Usulca Kenan'ın yanına geçtim. Gülümseyerek elini belime koydu yine. Alnı terlemişti zavallının. Kim bilir şu anki yaşadığı şey ona neler neler hatırlatmıştı da zor tutuyordu kendini. Kaçarak uzaklaşmadığına şükrediyordum cidden. Bunu teyzelere nasıl açıklardık bilmiyorum.

Ona baktığımı anlayınca bakışlarını bana çevirdi. Ne de olsa üçüncü saniyede kaçıracaktı gözlerini ama yapmadı. Dört, beş, altı... Bakışlarımız dudaklarımıza kaydığında bir anda ateş bastı içimi. Bu defa dayanamayıp gözlerini kaçıran ben oldum. Nefesim kesilmişti. Kalbim içime sığmaz olmuştu. Hafif yalpalandığım sırada Kenan yeniden sıkıca tuttu belimden.
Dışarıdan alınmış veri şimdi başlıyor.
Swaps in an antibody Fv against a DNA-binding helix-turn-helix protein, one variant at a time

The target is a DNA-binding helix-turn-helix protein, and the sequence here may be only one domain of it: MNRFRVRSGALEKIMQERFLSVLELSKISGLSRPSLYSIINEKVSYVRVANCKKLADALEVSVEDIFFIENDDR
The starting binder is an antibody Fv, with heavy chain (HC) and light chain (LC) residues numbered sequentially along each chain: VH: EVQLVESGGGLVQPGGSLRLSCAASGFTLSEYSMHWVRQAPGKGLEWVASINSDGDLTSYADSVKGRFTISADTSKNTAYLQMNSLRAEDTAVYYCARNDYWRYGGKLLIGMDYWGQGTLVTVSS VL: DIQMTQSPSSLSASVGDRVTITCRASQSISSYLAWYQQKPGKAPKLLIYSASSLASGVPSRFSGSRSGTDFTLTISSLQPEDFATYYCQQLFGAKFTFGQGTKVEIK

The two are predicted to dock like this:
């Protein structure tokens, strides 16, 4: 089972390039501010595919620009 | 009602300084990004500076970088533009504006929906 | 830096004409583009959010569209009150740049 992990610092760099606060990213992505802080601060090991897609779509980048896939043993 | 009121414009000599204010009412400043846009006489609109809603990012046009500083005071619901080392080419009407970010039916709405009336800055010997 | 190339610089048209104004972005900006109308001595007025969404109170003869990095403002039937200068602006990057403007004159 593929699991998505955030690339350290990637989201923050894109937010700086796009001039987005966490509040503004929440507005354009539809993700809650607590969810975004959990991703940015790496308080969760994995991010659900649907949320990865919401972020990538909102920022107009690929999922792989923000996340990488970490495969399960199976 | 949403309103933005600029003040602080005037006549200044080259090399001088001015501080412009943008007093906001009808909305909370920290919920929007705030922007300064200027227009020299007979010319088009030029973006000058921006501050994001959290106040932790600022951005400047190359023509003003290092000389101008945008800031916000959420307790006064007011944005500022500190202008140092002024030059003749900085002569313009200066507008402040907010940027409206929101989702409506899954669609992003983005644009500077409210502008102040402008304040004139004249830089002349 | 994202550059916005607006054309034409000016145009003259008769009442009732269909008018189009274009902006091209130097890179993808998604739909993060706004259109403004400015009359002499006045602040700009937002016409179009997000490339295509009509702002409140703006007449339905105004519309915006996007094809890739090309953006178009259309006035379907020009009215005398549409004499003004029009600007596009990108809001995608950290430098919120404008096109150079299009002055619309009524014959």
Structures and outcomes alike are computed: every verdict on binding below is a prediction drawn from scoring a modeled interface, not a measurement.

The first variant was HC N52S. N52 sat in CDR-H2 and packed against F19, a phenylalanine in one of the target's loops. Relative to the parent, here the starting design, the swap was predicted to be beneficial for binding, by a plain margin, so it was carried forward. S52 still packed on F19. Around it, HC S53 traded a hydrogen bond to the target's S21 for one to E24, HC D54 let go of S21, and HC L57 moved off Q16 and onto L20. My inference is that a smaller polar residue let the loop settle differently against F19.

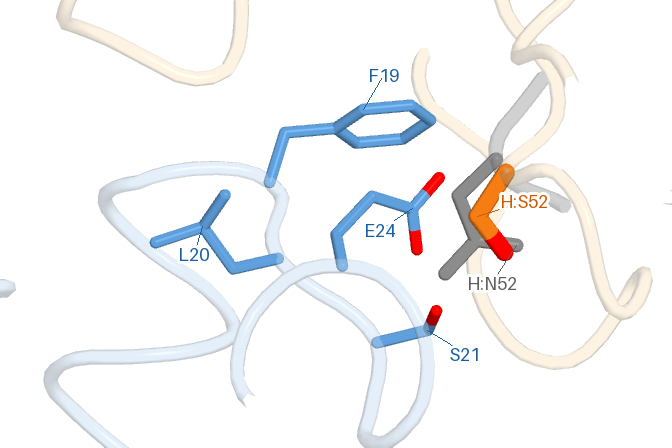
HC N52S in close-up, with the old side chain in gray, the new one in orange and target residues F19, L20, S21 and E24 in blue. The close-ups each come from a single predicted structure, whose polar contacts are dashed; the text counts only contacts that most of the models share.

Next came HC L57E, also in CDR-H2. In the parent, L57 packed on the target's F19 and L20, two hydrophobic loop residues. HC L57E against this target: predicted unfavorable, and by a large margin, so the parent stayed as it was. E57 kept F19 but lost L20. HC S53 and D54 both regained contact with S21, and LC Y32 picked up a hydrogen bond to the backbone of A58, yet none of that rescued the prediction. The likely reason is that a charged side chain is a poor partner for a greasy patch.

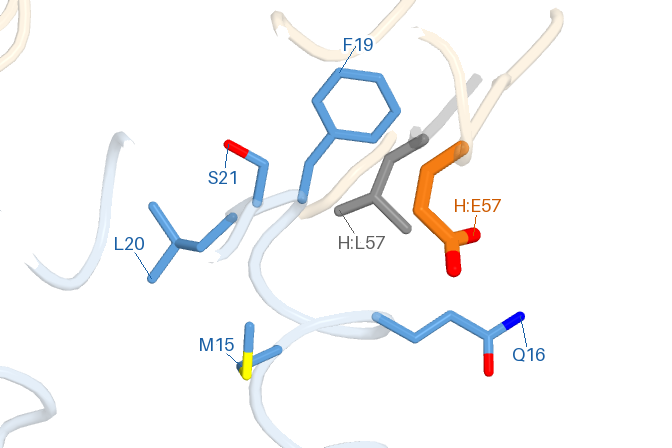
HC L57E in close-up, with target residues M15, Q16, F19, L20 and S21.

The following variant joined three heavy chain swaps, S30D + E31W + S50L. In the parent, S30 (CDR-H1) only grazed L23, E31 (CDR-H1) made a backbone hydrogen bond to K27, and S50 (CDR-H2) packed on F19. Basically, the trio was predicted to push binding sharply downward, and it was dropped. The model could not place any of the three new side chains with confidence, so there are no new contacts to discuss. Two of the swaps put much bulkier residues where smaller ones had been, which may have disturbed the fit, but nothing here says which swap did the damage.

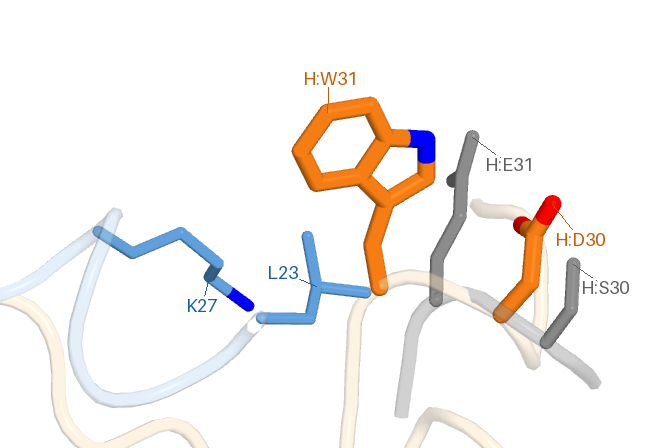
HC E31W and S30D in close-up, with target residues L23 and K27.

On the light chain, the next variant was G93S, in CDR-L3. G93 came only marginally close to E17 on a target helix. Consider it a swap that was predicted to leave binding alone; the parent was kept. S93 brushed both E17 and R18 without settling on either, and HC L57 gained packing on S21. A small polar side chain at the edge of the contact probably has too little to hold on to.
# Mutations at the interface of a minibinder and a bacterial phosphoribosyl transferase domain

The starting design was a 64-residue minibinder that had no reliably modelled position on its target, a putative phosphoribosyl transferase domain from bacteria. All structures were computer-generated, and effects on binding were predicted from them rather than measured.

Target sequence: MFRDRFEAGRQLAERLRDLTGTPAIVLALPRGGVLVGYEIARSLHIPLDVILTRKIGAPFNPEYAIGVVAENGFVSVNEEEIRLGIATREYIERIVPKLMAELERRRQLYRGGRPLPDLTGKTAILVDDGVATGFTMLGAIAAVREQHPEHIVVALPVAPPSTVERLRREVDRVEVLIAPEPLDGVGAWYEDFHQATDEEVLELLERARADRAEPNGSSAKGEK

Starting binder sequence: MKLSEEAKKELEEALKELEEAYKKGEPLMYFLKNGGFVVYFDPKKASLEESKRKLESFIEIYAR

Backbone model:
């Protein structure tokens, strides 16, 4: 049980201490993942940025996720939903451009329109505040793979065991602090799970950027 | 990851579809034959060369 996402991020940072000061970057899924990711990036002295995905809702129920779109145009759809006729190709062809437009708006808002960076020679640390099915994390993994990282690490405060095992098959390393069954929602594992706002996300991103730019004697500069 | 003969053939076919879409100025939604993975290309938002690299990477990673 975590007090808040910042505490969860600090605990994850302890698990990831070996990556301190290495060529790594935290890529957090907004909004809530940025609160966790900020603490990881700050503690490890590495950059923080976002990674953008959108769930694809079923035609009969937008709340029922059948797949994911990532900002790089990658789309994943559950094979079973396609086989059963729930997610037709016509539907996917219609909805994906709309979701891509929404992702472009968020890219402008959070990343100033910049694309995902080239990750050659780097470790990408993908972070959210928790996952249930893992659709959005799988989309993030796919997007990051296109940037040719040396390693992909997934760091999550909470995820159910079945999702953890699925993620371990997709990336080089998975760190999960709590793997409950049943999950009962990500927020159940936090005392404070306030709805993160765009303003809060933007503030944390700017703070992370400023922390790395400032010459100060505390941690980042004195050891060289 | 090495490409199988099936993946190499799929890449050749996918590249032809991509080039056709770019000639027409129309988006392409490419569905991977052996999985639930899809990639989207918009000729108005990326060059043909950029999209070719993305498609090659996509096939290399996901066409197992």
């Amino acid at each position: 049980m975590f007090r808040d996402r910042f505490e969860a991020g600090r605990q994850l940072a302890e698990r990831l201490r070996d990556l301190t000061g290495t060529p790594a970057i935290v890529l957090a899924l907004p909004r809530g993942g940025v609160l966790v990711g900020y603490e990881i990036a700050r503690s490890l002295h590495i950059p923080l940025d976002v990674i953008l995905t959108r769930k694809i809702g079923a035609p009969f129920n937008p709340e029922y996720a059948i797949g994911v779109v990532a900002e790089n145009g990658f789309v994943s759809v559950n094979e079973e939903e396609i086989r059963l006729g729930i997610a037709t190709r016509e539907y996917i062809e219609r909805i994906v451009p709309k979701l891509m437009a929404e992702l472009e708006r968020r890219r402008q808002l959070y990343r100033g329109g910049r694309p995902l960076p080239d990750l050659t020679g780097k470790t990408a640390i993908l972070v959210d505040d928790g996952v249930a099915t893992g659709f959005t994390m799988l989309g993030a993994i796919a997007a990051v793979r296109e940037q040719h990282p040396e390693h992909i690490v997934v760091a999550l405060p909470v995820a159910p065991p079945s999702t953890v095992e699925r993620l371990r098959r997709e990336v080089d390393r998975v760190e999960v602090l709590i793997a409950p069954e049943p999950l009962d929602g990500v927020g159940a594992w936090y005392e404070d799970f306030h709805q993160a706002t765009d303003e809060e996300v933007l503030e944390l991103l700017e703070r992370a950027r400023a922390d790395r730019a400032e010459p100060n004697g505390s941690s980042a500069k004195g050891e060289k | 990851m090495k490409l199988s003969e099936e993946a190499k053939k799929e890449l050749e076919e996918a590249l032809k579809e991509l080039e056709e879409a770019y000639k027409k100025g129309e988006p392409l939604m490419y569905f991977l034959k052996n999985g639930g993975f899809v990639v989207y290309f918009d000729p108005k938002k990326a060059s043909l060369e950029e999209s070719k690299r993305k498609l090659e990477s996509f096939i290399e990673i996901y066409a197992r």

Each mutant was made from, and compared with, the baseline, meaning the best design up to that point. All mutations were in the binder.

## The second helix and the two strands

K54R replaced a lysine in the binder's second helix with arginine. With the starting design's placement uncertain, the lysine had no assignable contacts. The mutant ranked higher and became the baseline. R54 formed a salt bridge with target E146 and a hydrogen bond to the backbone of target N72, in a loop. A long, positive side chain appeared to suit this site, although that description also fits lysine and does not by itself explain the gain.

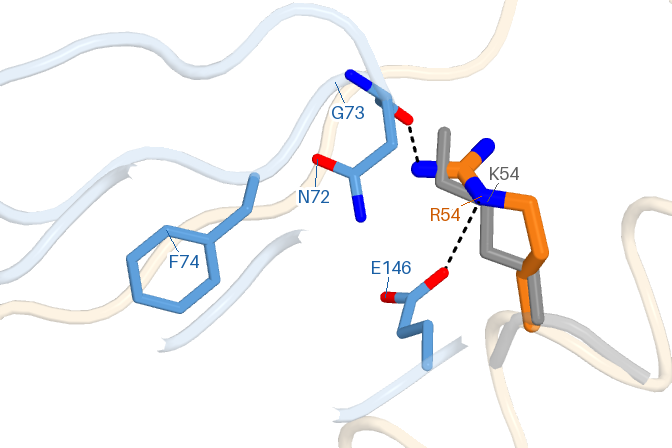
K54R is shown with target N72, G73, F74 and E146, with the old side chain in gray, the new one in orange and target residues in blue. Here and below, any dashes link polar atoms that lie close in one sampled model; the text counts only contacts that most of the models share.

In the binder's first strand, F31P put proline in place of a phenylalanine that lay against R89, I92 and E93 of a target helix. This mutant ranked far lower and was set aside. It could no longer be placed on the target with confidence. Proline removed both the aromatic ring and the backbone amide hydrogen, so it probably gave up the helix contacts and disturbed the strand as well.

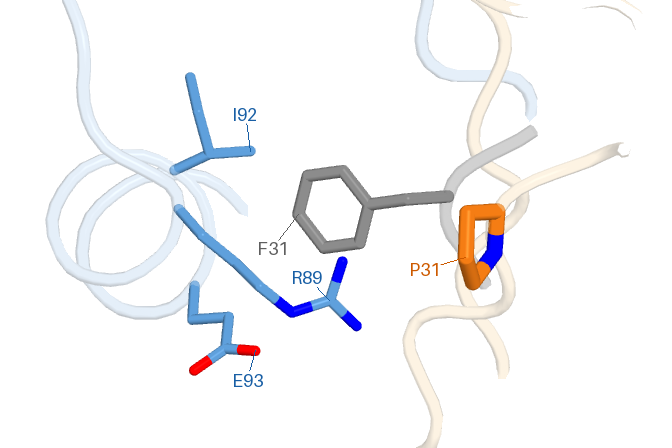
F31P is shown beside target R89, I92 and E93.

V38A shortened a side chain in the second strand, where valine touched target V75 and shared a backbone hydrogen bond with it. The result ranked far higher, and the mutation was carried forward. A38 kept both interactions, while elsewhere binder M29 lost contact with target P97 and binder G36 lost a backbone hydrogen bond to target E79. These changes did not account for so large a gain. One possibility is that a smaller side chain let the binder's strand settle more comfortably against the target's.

"Ayy nasıl tatlılar maşallah. Gençliğimde Erol da bana böyle bakardı. Şimdilerde sadece tavana bakıyor."

"Ay ölmüş olmasın Mukaddes abla."

"Allah korusun kız. Ağzını hayır aç."

Hep birlikte güldüler. Annem de gülerek onlara katılırken Sude bize bakıyordu. Kenan da ben de utancımızdan yerin dibine girmiştik.

"Burada öyle pek olay olmaz ama yine de artık daha güvendeyiz." dedi başka bir komşu teyze.

"O ben gelmeden önceydi." diye mırıldandım. Annem yeniden dürttü beni arkamdan. Sude de omuz atıp içtenlikle güldü kafasını sallayarak.

"Biz kalkalım artık." Meryem teyze grubun başı olmalıydı. O kalkınca herkes ayaklandı.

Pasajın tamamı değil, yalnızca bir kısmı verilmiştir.